Find "Q: Are I3F, R44Q, K51N", then copy its line and every later line of the entries exactly through the end, leaving all pictures out.

(Records from a data collection)
== Segment start ==
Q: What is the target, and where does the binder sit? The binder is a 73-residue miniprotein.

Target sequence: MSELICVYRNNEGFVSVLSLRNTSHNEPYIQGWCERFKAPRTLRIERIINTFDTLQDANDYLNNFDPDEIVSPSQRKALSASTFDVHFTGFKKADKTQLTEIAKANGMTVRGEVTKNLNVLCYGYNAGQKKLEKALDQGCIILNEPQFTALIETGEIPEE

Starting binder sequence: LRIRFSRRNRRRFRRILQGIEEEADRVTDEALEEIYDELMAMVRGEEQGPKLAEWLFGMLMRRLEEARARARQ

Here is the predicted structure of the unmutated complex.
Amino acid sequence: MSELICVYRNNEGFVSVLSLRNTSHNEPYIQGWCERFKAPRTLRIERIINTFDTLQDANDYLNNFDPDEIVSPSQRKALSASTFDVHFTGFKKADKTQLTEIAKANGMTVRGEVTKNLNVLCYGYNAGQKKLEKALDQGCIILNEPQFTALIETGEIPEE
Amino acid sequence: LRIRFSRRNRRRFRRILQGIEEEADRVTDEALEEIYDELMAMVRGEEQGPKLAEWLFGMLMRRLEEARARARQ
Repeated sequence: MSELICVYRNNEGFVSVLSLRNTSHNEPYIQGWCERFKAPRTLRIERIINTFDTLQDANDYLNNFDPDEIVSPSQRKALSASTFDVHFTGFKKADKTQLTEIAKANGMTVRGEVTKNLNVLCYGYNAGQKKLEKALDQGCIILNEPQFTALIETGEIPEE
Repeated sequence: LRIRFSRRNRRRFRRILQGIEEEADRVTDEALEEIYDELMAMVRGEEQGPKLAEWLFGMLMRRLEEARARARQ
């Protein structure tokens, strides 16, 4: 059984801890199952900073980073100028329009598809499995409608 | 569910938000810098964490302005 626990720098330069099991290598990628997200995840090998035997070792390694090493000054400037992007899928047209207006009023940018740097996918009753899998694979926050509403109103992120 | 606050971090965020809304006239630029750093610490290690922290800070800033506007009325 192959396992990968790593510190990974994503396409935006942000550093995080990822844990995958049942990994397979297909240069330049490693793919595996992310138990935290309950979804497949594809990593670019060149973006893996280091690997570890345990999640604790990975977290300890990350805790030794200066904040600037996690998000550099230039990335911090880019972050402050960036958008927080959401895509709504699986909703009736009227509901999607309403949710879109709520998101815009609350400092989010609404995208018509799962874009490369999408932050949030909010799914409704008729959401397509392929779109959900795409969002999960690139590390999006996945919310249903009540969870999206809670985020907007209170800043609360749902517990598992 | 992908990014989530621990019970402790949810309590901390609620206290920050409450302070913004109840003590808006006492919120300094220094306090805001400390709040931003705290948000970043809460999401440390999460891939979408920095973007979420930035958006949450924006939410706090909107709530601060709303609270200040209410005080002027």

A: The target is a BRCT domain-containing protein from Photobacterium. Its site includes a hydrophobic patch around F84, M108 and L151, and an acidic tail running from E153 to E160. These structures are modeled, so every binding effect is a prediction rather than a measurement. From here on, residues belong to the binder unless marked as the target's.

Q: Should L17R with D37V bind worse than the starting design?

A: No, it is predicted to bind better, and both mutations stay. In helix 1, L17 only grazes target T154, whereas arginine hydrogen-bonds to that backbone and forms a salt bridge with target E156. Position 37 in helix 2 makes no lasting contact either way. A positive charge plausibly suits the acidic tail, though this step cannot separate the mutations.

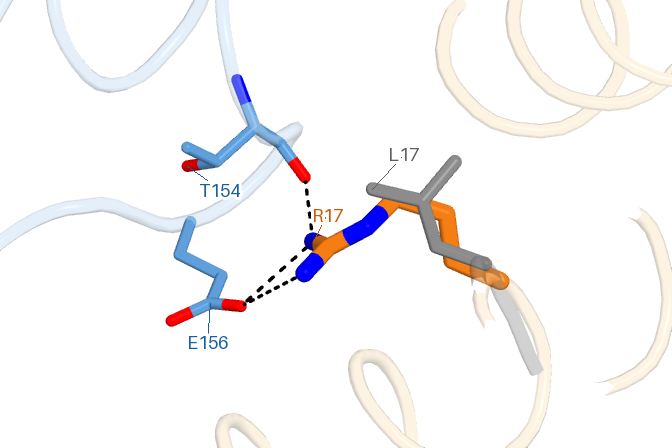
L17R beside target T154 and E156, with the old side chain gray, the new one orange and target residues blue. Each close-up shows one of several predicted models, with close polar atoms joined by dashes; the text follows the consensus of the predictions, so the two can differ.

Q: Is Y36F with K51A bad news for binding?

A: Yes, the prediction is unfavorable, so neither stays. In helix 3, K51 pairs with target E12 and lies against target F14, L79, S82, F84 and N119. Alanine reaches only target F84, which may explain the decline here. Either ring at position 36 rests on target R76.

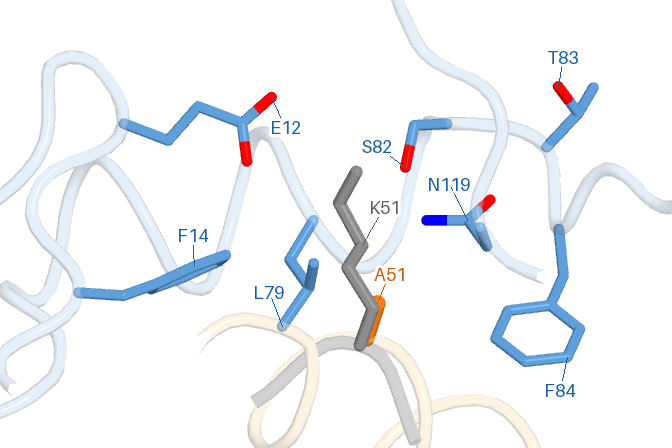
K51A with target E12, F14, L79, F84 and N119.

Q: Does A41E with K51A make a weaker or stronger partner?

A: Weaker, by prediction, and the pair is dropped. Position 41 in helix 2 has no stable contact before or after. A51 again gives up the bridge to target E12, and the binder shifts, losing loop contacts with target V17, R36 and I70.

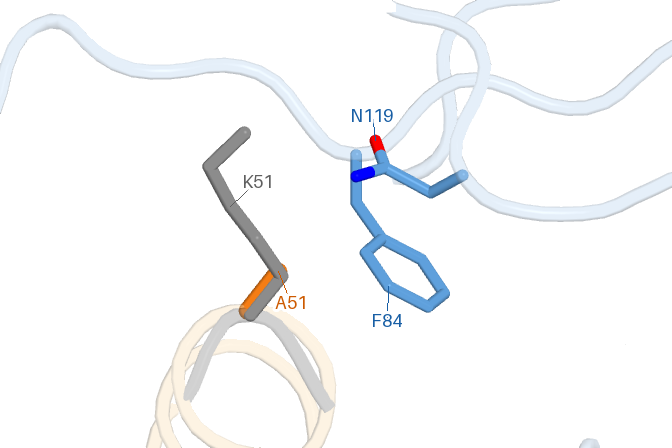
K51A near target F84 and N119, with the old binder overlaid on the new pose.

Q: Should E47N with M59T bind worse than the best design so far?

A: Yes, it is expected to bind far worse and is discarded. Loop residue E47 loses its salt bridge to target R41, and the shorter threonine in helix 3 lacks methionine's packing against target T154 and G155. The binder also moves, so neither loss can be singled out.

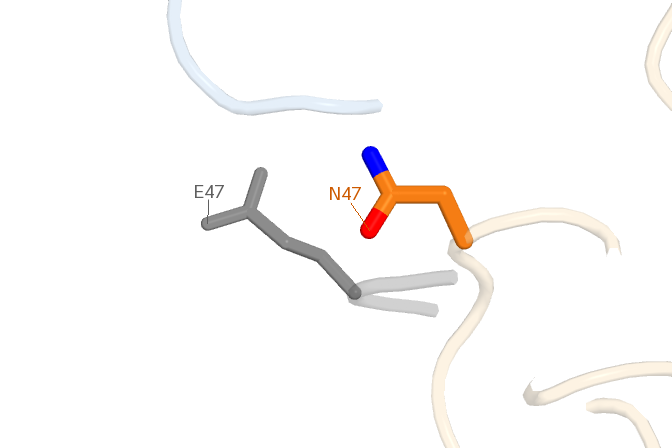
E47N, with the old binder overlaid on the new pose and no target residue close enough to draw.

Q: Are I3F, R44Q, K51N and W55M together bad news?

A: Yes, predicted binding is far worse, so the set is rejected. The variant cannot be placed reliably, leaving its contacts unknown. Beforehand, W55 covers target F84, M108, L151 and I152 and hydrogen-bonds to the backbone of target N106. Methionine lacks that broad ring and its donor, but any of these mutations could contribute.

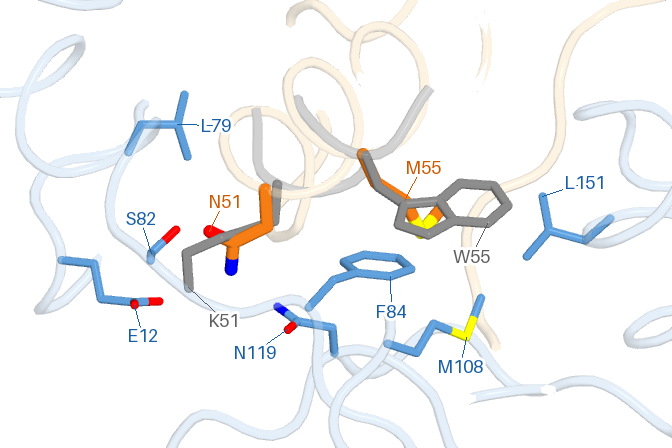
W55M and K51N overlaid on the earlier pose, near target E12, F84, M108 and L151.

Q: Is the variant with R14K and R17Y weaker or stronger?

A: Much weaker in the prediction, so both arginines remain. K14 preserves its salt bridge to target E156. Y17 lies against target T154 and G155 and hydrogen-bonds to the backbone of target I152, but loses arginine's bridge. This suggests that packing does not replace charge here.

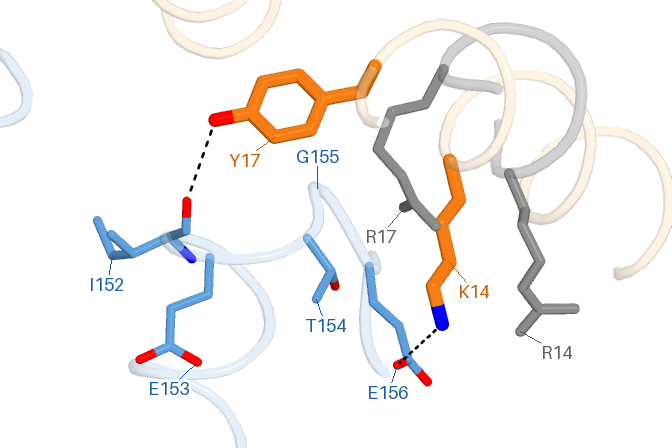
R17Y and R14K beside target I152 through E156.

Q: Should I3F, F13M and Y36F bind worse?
== Segment end ==
Response:
Q: Are I3F, R44Q, K51N and W55M together bad news?

A: Yes, predicted binding is far worse, so the set is rejected. The variant cannot be placed reliably, leaving its contacts unknown. Beforehand, W55 covers target F84, M108, L151 and I152 and hydrogen-bonds to the backbone of target N106. Methionine lacks that broad ring and its donor, but any of these mutations could contribute.

W55M and K51N overlaid on the earlier pose, near target E12, F84, M108 and L151.

Q: Is the variant with R14K and R17Y weaker or stronger?

A: Much weaker in the prediction, so both arginines remain. K14 preserves its salt bridge to target E156. Y17 lies against target T154 and G155 and hydrogen-bonds to the backbone of target I152, but loses arginine's bridge. This suggests that packing does not replace charge here.

R17Y and R14K beside target I152 through E156.

Q: Should I3F, F13M and Y36F bind worse?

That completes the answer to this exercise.